Euler Class construction of Chern Class

Question

So I'm reading up on how to construct a Chern class inductively via the Euler class and Wikipedia (and the text I'm reading) makes the claim that the Gysin sequence gives that $p_0^*$ is an isomorphism. But I honestly am not seeing how it could be possible that the Gysin sequence is giving this as an isomorphism (although by the way it's written, I feel like it's obvious). My first thoughts are that the cohomology groups to the "sides" of our two groups are zero, but that seems like it would imply that the ith cohomology is zero for all spaces, which seems absurd.

Answer 1

Let's introduce some notation. Let $p: E \to B$ be a complex vector bundle of rank $n$, and let $E_0 = E \setminus B$ denote the complement of the zero section in $E$. The space $E_0$ is essentially a $S^{2n-1}$-bundle over $B$, so we have the Gysin sequence $$\cdots \to H^{i-2n}(B) \xrightarrow{\wedge e} H^i(B) \xrightarrow{p_0^*} H^i(E_0) \to H^{i-2n+1}(B) \to \cdots.$$

For $i < 2n - 1$, it is clear that the two groups on either side is zero, so $p_0^*$ is an isomorphism in this degree. (Note: I am not making any assertions when $i \geq 2n$.) But this is more than what we need (i.e., $i < n$) for the inductive definition of Chern classes.

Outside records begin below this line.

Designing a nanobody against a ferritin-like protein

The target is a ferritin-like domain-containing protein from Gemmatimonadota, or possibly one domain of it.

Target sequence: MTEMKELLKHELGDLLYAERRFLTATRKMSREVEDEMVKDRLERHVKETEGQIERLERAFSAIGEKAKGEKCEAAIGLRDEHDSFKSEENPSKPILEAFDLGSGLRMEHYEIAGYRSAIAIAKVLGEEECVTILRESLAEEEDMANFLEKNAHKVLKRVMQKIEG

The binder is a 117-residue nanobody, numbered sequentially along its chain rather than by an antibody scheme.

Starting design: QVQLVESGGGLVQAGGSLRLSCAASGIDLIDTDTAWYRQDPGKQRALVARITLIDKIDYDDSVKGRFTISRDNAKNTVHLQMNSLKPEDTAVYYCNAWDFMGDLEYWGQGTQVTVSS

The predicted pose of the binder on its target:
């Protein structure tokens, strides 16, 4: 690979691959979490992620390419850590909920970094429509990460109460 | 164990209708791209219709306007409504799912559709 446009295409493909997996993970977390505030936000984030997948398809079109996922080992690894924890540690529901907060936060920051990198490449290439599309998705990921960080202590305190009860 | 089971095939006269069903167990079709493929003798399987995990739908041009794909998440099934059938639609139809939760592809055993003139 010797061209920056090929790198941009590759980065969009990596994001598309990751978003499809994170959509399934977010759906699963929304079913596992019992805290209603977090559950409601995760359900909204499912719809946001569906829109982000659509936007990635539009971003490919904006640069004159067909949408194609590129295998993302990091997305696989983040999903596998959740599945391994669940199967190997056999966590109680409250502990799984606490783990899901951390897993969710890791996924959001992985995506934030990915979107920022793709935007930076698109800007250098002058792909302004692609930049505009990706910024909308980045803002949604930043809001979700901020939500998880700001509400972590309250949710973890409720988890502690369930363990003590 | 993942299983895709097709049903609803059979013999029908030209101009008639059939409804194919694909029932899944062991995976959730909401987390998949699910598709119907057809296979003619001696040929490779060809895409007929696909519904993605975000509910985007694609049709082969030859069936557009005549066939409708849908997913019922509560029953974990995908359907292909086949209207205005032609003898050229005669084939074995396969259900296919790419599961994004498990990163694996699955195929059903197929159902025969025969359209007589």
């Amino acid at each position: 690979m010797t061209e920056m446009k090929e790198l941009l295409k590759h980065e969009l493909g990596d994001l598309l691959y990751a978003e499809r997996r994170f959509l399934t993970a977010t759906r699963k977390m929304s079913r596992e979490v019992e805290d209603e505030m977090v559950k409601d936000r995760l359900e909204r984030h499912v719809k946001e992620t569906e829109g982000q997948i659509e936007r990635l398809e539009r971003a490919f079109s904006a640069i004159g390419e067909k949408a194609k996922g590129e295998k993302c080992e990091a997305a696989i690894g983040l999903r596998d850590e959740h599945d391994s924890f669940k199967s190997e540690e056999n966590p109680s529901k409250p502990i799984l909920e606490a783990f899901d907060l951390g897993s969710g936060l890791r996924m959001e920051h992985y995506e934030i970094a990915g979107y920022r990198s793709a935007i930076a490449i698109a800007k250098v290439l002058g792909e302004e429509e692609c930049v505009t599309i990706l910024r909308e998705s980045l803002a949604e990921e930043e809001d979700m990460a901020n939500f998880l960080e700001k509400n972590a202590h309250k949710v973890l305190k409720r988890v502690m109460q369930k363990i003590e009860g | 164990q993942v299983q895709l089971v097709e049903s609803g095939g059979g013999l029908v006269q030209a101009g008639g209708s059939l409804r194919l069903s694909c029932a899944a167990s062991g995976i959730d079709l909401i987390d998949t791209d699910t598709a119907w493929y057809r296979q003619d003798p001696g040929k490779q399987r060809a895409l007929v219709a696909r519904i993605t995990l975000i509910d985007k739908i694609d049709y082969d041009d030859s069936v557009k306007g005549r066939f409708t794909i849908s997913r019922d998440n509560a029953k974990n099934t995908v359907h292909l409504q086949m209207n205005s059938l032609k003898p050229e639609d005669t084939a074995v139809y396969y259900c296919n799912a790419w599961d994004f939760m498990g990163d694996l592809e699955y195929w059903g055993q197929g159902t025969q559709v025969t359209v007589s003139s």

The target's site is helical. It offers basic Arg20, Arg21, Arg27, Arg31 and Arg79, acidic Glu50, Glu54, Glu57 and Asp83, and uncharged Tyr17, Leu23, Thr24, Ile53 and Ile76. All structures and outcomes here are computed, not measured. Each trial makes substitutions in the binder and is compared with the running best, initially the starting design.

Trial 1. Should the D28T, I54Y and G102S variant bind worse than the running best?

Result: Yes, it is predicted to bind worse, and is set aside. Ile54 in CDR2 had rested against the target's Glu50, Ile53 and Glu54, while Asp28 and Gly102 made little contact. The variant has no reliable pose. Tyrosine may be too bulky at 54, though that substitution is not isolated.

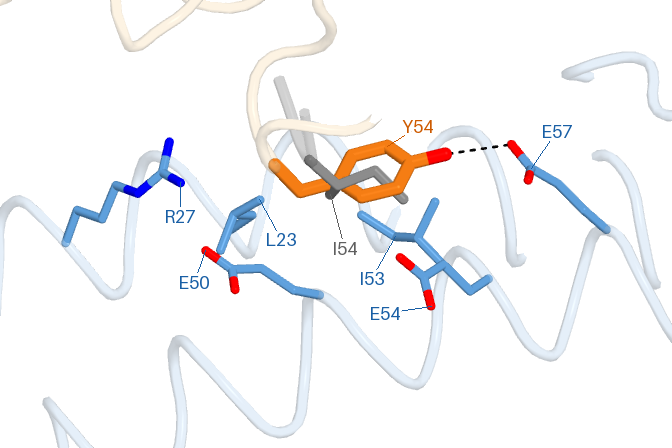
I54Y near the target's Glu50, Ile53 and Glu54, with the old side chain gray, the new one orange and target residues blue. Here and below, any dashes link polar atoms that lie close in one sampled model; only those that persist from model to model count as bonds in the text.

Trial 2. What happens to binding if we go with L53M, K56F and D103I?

One intuitive heuristic to see why $p_0^*$ is an isomorphism in this range is to assume that $E_0$ is a trivial sphere bundle, i.e, $E_0 \cong B \times S^{2n-1}$. Then by the Kunneth formula one sees that the cohomologies of $B$ and $E_0$ agree up to degree $< 2n-1$, since $\tilde{H}^i(S^{2n-1}) = 0$ for $i < 2n-1$.